EXTRACTED ENTRIES:
- Opening Delimiter -
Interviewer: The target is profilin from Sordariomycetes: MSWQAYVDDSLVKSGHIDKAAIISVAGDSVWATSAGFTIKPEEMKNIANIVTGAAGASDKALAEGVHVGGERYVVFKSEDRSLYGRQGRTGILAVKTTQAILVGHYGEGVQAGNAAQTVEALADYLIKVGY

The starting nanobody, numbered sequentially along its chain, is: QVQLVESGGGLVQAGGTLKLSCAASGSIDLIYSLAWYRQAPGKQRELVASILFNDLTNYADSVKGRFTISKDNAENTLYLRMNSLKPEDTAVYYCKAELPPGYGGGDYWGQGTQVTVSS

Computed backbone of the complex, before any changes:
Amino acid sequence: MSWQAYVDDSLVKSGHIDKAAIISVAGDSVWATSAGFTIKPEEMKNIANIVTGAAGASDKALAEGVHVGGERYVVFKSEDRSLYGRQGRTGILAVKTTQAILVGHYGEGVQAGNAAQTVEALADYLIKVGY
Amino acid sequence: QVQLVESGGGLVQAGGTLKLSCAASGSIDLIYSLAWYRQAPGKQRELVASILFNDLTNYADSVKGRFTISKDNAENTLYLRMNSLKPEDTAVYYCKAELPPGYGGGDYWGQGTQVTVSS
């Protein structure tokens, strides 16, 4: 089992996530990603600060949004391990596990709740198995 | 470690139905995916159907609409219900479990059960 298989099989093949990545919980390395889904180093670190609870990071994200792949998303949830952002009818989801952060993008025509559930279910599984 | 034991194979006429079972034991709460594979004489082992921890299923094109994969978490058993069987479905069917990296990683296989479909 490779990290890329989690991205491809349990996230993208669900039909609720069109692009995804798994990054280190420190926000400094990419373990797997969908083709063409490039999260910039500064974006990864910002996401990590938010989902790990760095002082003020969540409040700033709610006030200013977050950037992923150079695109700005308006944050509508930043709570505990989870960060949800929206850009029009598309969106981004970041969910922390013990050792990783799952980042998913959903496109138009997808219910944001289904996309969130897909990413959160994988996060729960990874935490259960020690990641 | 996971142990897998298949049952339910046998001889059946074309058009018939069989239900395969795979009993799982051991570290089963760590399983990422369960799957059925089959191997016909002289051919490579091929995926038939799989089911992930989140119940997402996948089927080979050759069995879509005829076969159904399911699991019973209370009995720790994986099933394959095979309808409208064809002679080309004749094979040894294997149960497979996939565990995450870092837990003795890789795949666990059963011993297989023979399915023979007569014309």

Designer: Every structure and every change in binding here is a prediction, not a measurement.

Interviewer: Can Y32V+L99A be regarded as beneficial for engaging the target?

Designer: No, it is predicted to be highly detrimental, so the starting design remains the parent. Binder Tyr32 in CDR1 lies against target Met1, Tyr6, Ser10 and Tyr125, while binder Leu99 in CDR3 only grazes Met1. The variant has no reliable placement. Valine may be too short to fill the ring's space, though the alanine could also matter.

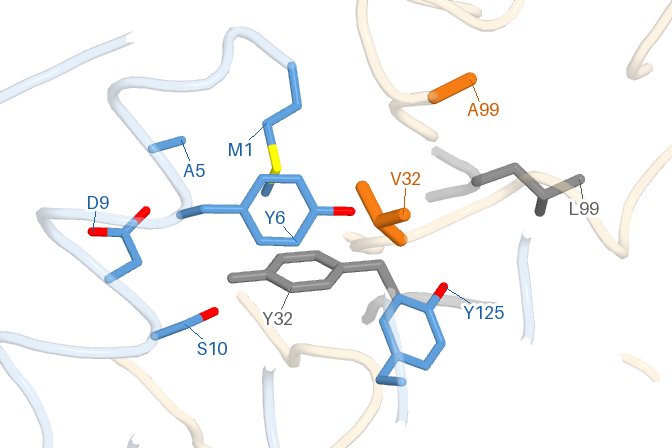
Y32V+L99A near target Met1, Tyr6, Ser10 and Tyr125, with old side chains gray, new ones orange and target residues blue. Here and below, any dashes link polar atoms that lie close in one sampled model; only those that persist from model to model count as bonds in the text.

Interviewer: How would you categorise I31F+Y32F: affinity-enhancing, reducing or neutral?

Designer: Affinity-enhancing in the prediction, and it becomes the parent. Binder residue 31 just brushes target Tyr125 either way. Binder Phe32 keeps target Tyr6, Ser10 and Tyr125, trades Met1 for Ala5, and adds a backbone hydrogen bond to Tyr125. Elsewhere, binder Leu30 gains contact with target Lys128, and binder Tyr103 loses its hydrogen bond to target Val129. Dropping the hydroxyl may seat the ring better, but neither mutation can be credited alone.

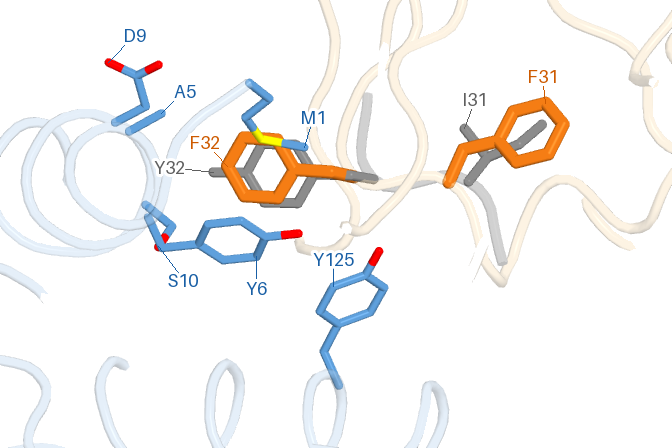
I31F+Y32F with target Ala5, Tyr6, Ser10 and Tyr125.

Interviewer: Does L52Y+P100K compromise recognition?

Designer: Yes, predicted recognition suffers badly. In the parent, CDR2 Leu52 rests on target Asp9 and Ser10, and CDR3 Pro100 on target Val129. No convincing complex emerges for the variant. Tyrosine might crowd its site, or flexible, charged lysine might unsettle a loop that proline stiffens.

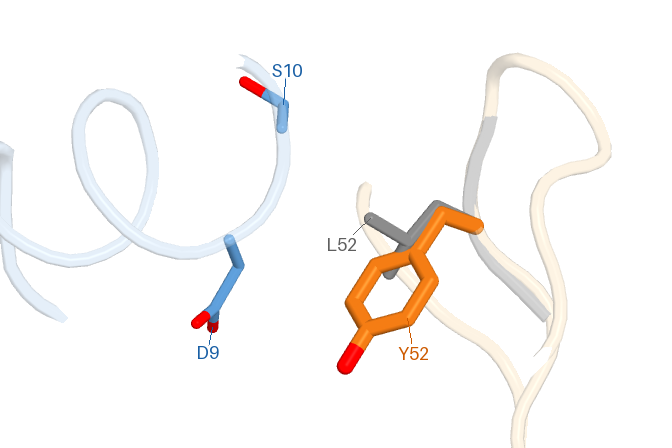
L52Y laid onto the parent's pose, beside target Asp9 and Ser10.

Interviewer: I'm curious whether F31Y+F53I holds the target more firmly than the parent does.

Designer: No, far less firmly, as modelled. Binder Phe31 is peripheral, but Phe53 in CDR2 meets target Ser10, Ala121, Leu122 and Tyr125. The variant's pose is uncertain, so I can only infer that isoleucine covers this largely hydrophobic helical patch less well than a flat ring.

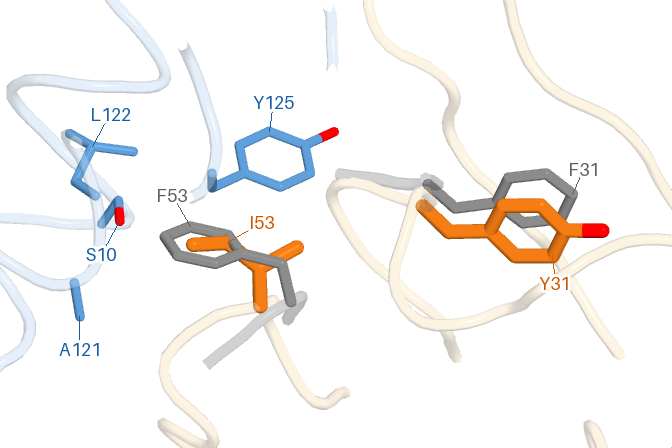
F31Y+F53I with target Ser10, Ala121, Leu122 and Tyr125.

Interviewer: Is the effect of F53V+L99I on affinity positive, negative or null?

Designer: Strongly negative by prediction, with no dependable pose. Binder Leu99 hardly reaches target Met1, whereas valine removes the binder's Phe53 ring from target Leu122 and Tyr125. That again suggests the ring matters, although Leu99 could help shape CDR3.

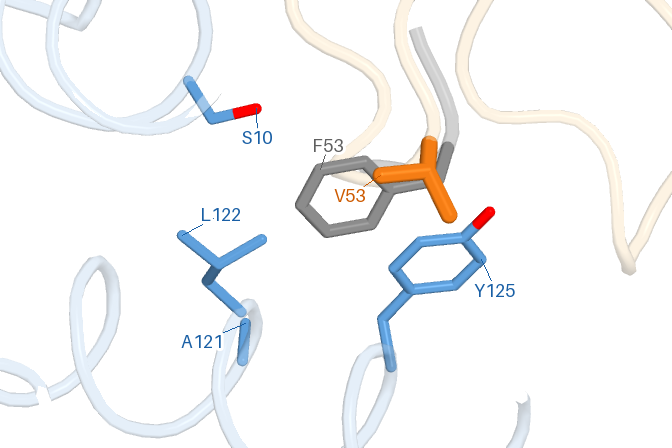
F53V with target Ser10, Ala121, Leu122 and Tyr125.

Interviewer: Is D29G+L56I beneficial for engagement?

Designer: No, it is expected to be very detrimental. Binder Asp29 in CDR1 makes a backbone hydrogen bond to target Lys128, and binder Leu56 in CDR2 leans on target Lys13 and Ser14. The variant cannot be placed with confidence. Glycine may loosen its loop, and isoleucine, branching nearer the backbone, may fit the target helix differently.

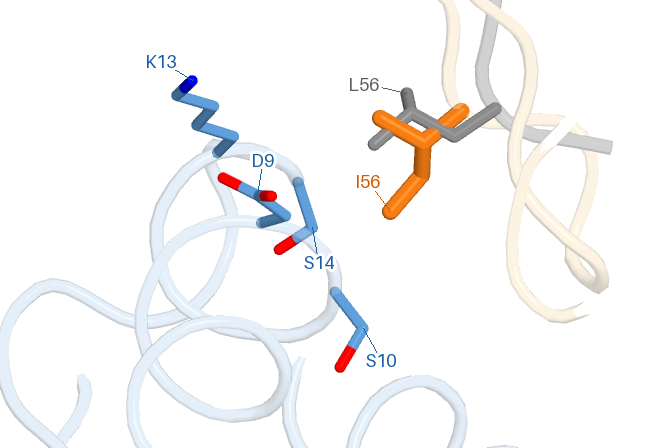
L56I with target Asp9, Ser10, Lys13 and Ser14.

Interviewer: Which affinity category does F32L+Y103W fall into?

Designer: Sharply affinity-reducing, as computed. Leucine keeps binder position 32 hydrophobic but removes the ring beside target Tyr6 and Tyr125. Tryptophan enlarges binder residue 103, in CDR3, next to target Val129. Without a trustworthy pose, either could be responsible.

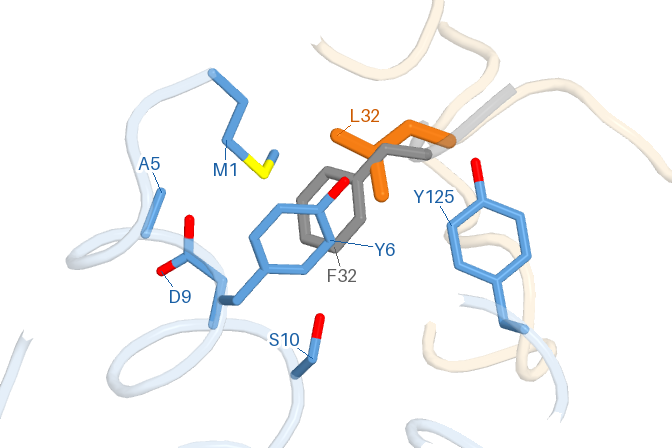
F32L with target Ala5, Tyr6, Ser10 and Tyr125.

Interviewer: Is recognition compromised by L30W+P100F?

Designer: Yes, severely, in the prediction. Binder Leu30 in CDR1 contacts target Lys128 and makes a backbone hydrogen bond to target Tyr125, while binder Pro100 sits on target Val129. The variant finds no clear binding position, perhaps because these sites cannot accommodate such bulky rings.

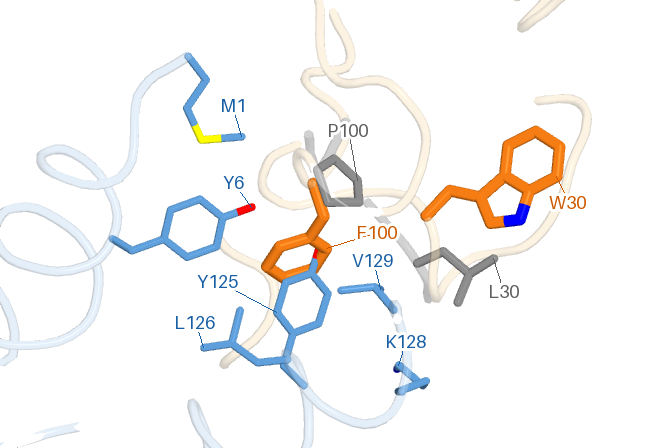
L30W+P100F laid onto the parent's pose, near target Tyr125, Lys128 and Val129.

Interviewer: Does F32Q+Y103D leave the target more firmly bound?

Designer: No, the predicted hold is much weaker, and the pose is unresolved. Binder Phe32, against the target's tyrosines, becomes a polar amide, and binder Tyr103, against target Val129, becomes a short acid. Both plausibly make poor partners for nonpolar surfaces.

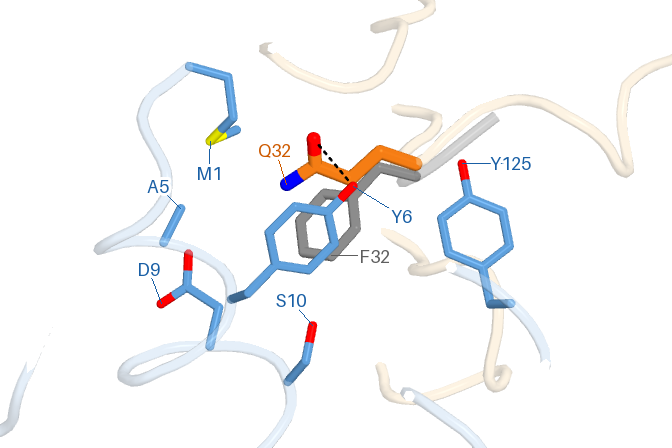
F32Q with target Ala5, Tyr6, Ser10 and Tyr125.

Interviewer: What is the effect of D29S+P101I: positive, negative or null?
- Closing Delimiter -
WHAT THE TASK REQUIRES:
Among the records above, repeat exactly the line with "F32L with target", the line with "Designer: Yes, severely, in", and every line in between, and only those.

REPLY:
F32L with target Ala5, Tyr6, Ser10 and Tyr125.

Interviewer: Is recognition compromised by L30W+P100F?

Designer: Yes, severely, in the prediction. Binder Leu30 in CDR1 contacts target Lys128 and makes a backbone hydrogen bond to target Tyr125, while binder Pro100 sits on target Val129. The variant finds no clear binding position, perhaps because these sites cannot accommodate such bulky rings.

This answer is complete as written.